Consider a third dimension to this impasse. Parents would not allow girls to go to college without hijab and authorities would deny them entry because of hijab. In both cases, girls’ education is bound to suffer. Religious symbols in public life have always been an important issue in our multi-faith society. This takes on greater significance in the religiously charged and polarized atmosphere in which we live today.

Controversies over religious symbols in public places, such as the Jewish hijab or yarmulke or the Christian cross, are not new globally. A few years ago, there was a huge outcry when France legally banned them from public places, including schools and government offices. For the French, such religious symbols violate the secularism to which they adhere in public life.

But clearly, in our country, we don’t practice the French variety of secularism. The right to religious freedom is as much a principle of our democracy as secularism. Only the hijab to criticize would be unfair. Nor are those who oppose it known for their penchant for secularism. Students affiliated with politically supported outfits have started wearing saffron headscarves to counter girls in hijabs. Secularism is an outdated political practice, with politicians rushing to visit temples before every election.

When divisive politics threaten peace and social harmony, it becomes necessary for us, the people, to play a proactive role. Ordinary Hindus and Muslims must begin to question the harm done in the name of religion. If we don’t wake up even now, we are somehow complicit in the politics of division. Hijab with saffron scarves, the question of who decides what constitutes faith can only arise. It is important to respect the principle of essential practices and leave religion in the private domain. The growing number of Hindus and Muslims wearing religion on their sleeves would lead to further polarization in society and expand the influence of those who engage in the politics of religion.

Just as Hindu women and men too should question dictates about the bindi or against jeans, so Muslim women should also reflect on the fundamentals of hijab. Unless we start doing this, public discourse will forever be trapped in extreme binaries in the expected sense.

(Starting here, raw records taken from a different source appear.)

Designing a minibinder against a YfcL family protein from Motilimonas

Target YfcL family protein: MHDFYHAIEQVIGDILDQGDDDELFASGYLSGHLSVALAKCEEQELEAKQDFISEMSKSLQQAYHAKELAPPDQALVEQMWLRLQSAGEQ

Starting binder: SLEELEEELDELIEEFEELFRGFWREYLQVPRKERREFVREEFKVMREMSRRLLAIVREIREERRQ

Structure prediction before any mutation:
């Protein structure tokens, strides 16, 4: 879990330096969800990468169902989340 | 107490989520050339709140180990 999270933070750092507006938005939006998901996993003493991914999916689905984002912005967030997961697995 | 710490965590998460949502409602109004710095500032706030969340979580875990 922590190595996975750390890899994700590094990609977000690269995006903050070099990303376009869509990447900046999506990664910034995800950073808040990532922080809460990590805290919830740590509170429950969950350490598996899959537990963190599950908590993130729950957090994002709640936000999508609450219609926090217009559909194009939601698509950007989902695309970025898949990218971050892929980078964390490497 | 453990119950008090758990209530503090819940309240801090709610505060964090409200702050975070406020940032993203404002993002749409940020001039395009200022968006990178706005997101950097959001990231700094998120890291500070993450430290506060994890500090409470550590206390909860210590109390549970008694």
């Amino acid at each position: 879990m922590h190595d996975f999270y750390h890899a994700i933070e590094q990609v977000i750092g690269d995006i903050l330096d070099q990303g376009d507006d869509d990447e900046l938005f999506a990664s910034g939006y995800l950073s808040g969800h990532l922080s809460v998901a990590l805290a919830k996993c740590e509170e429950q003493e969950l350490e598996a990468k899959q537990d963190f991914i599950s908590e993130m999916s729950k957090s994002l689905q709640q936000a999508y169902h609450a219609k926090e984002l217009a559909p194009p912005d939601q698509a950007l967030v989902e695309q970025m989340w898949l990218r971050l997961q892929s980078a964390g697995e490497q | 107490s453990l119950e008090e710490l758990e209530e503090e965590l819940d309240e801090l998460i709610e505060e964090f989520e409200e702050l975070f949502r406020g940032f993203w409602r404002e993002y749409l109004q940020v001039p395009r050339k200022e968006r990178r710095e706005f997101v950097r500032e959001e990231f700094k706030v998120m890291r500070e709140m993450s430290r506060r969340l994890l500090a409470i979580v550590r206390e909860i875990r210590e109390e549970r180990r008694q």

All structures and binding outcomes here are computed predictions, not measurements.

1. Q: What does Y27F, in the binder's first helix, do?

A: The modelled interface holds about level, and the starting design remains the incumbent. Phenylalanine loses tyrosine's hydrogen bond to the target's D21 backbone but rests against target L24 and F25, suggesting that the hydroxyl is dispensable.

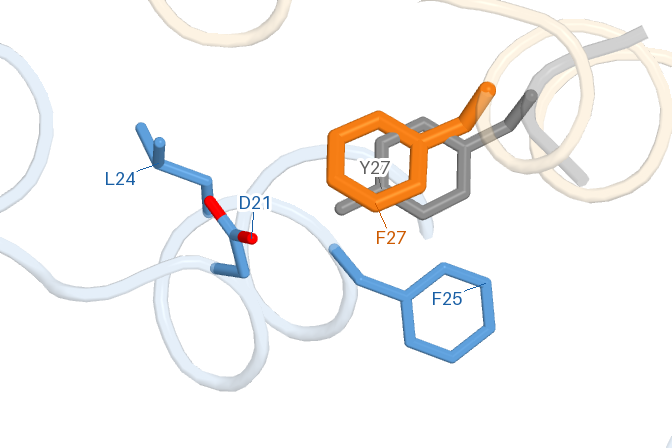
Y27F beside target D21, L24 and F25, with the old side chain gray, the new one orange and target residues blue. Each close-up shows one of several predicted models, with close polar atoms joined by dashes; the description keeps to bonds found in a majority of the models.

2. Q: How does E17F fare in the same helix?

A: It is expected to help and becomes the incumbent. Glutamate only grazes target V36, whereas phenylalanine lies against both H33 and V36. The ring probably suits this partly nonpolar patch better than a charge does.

But does a Muslim woman necessarily have to wear a hijab? Fatima Mernissi, a Moroccan feminist scholar who has done groundbreaking research on the origins of the hijab and burqa, has extensively studied the occurrence of the Arabic word sitr in religious texts and its various meanings, ranging from curtain to physical barrier passing by the simple cover according to the context. She also reckoned that in most cases, sitr applied to men in various situations and social backgrounds.

She established how, over centuries of male-dominated social order in Muslim societies, the sitr or blanket came to be applied exclusively to women, leading to today’s understanding. She skillfully illustrated how patriarchy systematically distorted religious teachings and built myths leading to norms that lock women in.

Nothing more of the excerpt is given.